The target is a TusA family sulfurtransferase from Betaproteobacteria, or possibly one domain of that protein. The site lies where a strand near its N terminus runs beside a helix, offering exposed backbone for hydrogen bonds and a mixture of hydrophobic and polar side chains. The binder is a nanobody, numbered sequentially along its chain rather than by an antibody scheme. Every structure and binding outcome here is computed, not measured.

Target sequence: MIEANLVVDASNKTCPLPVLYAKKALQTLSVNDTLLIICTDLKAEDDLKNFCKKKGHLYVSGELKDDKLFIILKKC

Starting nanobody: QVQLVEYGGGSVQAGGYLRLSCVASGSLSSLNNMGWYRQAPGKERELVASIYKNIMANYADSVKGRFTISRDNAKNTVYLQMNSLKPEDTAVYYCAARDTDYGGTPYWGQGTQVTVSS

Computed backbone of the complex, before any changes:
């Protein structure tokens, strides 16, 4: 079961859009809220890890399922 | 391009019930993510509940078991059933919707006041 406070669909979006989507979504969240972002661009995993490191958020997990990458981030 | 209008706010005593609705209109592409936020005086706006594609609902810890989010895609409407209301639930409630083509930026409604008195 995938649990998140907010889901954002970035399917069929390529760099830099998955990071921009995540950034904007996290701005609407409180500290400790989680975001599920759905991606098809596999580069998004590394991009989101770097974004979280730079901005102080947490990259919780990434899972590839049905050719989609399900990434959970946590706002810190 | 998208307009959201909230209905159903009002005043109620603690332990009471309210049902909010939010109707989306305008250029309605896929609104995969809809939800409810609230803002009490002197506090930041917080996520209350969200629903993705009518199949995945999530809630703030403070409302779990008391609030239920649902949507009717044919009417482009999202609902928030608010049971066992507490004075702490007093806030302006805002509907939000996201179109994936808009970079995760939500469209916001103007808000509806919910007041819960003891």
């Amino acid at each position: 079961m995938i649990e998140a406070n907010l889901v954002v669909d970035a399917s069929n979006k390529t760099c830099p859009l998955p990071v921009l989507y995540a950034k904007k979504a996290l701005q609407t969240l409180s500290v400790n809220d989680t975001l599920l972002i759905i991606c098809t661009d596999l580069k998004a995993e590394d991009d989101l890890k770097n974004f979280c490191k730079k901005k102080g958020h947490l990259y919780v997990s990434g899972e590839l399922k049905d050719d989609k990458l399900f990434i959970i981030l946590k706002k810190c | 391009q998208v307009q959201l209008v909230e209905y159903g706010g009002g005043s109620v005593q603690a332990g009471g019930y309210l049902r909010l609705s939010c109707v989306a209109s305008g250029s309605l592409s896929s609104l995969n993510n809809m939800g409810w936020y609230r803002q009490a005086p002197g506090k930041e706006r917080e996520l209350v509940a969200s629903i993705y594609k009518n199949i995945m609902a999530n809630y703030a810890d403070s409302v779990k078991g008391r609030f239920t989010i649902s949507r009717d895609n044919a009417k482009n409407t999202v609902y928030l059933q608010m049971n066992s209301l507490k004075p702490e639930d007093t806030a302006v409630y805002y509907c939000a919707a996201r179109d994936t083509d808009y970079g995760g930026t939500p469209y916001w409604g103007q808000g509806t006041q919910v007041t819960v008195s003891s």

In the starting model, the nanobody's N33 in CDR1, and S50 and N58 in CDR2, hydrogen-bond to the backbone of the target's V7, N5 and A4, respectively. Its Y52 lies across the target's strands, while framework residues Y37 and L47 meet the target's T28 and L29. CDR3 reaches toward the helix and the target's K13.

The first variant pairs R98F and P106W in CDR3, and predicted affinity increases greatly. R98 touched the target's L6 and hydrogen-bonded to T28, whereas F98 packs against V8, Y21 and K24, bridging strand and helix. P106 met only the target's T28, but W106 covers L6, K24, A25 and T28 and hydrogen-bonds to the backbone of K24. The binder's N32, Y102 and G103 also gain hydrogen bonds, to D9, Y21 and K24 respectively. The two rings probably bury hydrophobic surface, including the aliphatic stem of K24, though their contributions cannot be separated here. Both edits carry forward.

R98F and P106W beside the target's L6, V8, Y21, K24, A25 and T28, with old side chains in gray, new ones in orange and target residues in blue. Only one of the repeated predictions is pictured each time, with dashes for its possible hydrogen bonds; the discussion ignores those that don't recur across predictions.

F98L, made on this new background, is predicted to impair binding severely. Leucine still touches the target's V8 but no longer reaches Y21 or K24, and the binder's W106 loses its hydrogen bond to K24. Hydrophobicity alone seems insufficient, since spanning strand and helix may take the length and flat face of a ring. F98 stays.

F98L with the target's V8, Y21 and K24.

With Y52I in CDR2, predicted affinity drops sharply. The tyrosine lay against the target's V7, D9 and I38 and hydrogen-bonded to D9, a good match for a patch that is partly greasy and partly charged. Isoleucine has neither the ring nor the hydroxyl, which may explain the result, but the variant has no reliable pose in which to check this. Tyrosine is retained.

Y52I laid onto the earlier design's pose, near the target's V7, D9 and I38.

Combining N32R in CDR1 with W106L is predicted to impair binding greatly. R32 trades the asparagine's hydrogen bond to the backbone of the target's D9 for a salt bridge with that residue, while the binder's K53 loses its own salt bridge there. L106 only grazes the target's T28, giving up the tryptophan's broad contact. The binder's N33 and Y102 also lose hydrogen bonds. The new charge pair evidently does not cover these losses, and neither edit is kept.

^^^^^^^^^^^^^^^^

- [Directions] Lines holding "chains": give how many there are in the entries above, and nothing more.

- [Output] 2